◆ **Try it**: Within the listing below, how many lines contain "aromatic"? Only the number is wanted.

◆ **Record extracts**:
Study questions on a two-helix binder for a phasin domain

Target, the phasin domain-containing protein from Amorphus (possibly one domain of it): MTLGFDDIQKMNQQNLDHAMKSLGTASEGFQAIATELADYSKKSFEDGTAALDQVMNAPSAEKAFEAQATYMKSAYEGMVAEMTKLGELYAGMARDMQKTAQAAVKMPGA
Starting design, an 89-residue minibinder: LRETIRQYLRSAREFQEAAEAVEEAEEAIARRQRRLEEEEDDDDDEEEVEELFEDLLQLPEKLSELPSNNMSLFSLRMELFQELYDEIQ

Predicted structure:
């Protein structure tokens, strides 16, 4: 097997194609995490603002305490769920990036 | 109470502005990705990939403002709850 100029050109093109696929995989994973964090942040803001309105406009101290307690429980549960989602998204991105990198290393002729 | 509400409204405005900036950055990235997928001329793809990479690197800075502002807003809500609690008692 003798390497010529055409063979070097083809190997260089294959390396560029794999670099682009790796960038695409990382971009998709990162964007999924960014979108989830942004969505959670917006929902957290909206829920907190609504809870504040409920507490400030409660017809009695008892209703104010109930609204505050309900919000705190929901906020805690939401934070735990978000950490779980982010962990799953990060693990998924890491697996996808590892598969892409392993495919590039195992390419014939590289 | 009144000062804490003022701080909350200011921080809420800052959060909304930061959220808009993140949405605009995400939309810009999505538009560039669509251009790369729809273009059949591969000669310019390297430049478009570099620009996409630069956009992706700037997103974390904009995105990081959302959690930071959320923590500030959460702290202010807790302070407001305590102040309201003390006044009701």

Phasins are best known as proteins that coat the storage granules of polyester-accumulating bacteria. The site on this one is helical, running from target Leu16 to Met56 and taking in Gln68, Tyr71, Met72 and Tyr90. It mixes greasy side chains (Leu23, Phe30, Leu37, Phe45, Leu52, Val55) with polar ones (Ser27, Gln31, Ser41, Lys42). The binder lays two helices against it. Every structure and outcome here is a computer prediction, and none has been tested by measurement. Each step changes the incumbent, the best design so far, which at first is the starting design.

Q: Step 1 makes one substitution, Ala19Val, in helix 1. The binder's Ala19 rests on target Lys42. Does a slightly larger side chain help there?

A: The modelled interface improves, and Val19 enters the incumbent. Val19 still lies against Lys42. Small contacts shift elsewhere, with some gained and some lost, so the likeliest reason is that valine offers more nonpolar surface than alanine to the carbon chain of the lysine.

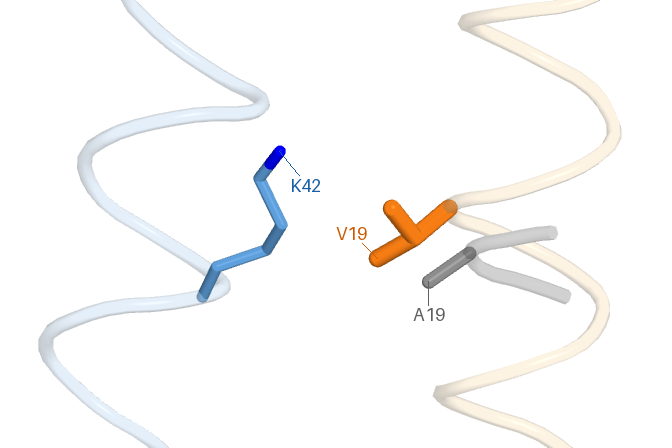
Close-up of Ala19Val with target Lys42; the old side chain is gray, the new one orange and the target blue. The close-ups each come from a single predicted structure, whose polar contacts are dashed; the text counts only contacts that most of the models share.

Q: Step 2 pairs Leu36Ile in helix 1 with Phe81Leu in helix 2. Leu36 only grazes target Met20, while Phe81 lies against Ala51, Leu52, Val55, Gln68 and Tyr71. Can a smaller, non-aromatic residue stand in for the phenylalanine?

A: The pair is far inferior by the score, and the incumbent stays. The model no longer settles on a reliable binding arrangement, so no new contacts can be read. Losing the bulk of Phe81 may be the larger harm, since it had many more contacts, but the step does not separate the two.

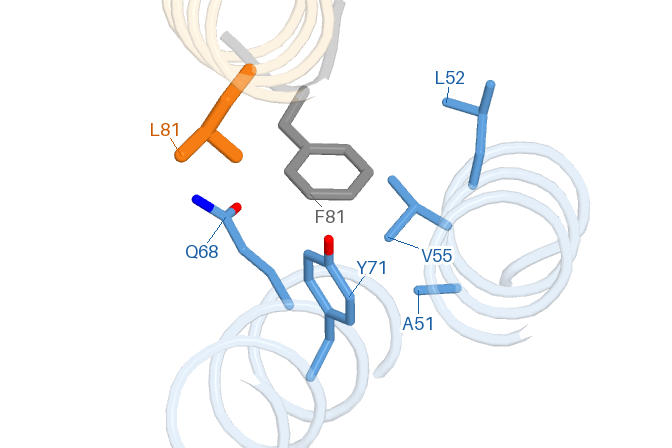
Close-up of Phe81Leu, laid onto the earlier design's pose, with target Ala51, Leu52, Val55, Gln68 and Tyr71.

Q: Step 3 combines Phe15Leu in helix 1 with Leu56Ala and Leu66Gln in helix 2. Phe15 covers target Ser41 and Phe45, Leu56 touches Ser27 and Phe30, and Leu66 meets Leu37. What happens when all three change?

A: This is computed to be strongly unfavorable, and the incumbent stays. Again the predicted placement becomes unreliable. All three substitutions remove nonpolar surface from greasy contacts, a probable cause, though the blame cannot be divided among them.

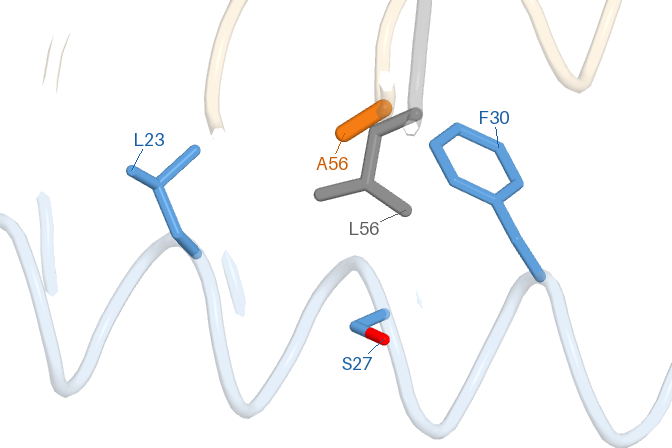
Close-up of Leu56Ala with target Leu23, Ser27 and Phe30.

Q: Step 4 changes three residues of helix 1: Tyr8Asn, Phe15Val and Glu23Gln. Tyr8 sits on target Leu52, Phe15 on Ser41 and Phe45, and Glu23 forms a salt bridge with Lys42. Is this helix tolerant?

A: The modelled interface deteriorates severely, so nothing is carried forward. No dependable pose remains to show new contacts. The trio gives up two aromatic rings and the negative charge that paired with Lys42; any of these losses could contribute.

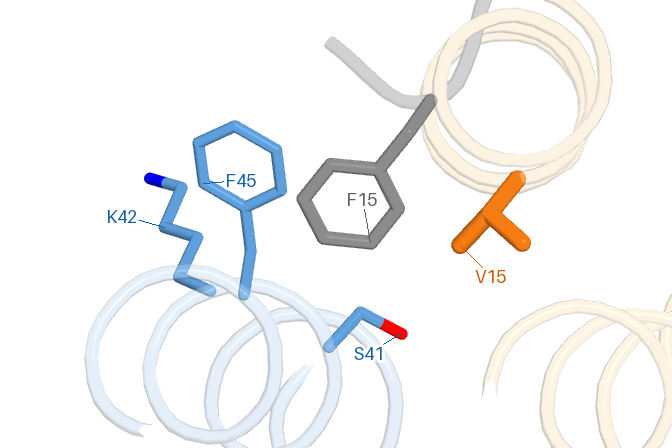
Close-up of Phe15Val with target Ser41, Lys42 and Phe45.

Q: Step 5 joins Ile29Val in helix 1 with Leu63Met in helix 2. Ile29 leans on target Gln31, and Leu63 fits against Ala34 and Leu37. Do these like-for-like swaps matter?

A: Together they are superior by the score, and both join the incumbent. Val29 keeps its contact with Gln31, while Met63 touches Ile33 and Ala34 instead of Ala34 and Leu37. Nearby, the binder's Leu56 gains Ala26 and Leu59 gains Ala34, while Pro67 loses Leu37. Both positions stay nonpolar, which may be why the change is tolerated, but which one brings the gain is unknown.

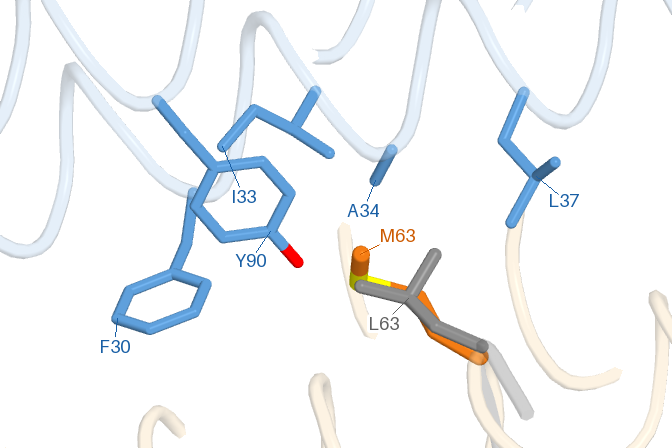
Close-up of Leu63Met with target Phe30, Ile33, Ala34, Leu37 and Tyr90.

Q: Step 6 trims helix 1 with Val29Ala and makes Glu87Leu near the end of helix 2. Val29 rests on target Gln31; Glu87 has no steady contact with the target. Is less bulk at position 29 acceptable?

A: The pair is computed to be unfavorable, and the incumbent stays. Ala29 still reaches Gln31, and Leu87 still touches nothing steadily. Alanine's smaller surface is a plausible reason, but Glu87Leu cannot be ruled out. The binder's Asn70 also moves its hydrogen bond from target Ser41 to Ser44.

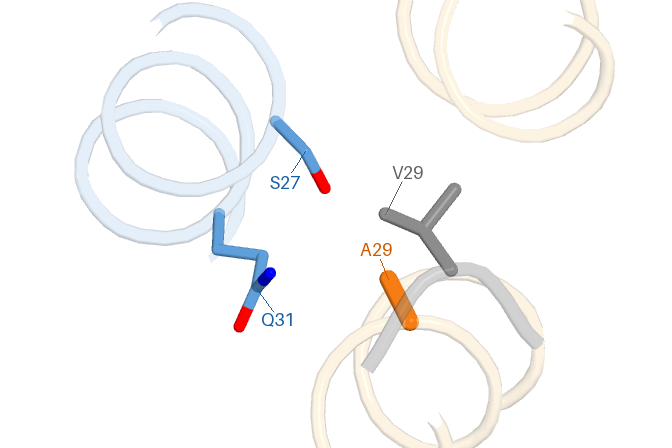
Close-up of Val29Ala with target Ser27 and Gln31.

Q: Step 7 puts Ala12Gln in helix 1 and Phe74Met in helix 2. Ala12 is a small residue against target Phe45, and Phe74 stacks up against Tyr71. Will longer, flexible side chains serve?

◆ **Answer section**: 2